◆ Data for this task
◇ ◇ ◇ ◇ ◇
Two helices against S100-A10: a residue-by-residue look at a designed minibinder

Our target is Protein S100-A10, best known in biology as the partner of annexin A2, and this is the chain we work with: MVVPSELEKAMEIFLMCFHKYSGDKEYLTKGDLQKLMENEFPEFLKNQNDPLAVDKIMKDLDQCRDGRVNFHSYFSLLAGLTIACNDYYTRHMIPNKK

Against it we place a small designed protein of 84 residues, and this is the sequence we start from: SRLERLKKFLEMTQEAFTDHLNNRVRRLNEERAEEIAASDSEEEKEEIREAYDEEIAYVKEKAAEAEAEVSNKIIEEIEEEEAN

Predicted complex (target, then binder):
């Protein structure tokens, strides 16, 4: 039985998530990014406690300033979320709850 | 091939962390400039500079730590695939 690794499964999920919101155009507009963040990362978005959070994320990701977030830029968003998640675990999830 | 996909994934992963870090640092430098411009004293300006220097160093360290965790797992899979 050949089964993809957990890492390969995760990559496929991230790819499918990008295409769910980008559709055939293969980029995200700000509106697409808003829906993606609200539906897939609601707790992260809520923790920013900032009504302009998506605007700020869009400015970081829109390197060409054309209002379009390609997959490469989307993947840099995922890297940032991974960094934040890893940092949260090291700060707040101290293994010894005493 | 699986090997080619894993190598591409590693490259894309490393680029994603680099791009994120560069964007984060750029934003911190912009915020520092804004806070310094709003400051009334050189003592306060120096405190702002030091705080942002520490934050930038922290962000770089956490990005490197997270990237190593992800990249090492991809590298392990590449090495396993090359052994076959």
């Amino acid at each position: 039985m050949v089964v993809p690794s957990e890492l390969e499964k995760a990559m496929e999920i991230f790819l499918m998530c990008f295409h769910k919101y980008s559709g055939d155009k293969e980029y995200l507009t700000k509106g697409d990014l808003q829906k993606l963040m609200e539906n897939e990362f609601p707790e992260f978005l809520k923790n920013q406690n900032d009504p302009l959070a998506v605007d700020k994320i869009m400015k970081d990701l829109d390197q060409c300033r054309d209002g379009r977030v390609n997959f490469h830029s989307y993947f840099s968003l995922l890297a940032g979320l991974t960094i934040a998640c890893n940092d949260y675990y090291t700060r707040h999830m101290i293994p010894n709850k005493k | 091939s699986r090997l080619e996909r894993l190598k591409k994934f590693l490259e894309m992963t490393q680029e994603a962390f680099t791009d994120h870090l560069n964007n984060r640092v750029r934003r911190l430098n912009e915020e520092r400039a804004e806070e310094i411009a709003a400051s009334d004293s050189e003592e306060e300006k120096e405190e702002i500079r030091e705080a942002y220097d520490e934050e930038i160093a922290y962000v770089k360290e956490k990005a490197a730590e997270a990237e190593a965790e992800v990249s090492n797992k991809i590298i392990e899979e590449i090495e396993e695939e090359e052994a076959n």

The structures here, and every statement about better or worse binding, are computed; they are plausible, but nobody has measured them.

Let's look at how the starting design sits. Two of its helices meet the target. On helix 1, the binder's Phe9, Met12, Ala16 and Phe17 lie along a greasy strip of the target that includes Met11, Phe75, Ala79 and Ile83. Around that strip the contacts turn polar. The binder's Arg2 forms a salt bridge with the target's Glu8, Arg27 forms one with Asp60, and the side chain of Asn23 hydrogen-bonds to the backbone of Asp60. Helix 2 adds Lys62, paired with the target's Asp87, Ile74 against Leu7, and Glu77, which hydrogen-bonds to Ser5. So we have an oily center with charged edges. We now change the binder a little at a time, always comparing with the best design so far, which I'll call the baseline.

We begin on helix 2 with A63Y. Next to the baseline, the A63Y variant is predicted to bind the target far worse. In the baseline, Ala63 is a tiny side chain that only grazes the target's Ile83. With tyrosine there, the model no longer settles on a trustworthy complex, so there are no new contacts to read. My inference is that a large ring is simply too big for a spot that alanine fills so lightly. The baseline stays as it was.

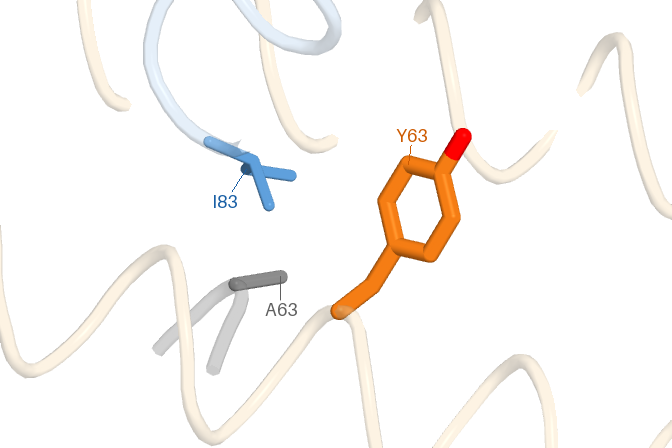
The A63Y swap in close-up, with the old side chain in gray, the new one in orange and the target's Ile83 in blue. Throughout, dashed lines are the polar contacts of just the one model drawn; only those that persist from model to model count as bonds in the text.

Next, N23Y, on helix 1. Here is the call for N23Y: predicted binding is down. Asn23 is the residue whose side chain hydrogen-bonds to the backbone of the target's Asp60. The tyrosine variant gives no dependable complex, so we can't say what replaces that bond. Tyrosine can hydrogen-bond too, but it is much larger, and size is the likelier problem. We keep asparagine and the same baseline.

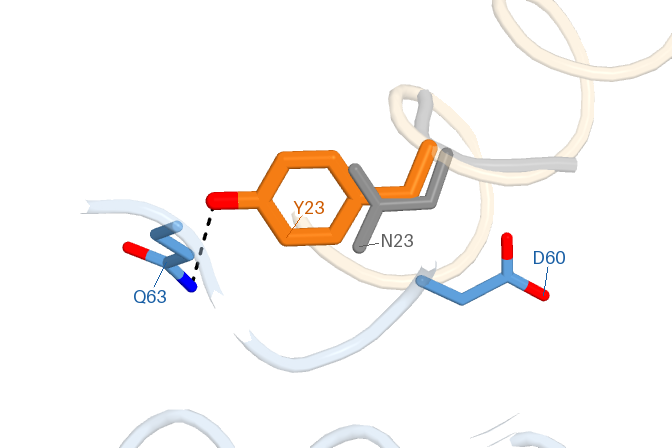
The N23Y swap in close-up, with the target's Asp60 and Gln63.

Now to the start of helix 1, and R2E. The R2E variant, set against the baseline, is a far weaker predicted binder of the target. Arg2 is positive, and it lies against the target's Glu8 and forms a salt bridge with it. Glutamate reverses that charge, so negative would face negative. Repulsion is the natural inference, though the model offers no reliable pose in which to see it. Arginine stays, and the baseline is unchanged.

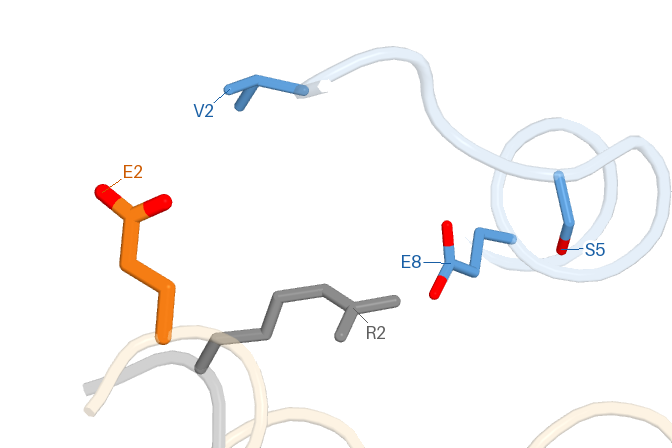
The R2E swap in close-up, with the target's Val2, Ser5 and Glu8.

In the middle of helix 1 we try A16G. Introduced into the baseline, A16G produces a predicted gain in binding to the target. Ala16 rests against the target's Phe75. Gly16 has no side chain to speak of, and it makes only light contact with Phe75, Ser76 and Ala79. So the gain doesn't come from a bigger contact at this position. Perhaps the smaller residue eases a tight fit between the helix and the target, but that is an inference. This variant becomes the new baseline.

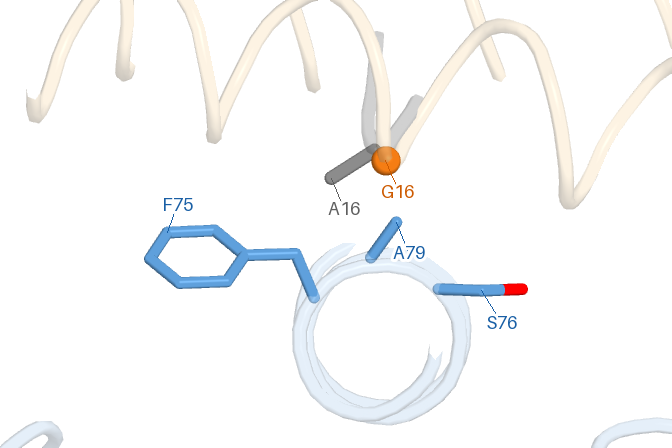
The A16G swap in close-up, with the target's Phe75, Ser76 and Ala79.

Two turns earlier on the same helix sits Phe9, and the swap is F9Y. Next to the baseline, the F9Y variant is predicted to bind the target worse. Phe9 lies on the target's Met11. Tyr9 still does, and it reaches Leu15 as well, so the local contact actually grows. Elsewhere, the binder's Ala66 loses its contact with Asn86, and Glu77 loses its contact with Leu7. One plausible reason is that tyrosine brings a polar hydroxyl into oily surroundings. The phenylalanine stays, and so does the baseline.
◇ ◇ ◇ ◇ ◇
Starting from the top of the records and ending at the line that contains "Predicted complex (target, then", repeat each line exactly and return only those lines.

Two helices against S100-A10: a residue-by-residue look at a designed minibinder

Our target is Protein S100-A10, best known in biology as the partner of annexin A2, and this is the chain we work with: MVVPSELEKAMEIFLMCFHKYSGDKEYLTKGDLQKLMENEFPEFLKNQNDPLAVDKIMKDLDQCRDGRVNFHSYFSLLAGLTIACNDYYTRHMIPNKK

Against it we place a small designed protein of 84 residues, and this is the sequence we start from: SRLERLKKFLEMTQEAFTDHLNNRVRRLNEERAEEIAASDSEEEKEEIREAYDEEIAYVKEKAAEAEAEVSNKIIEEIEEEEAN

Predicted complex (target, then binder):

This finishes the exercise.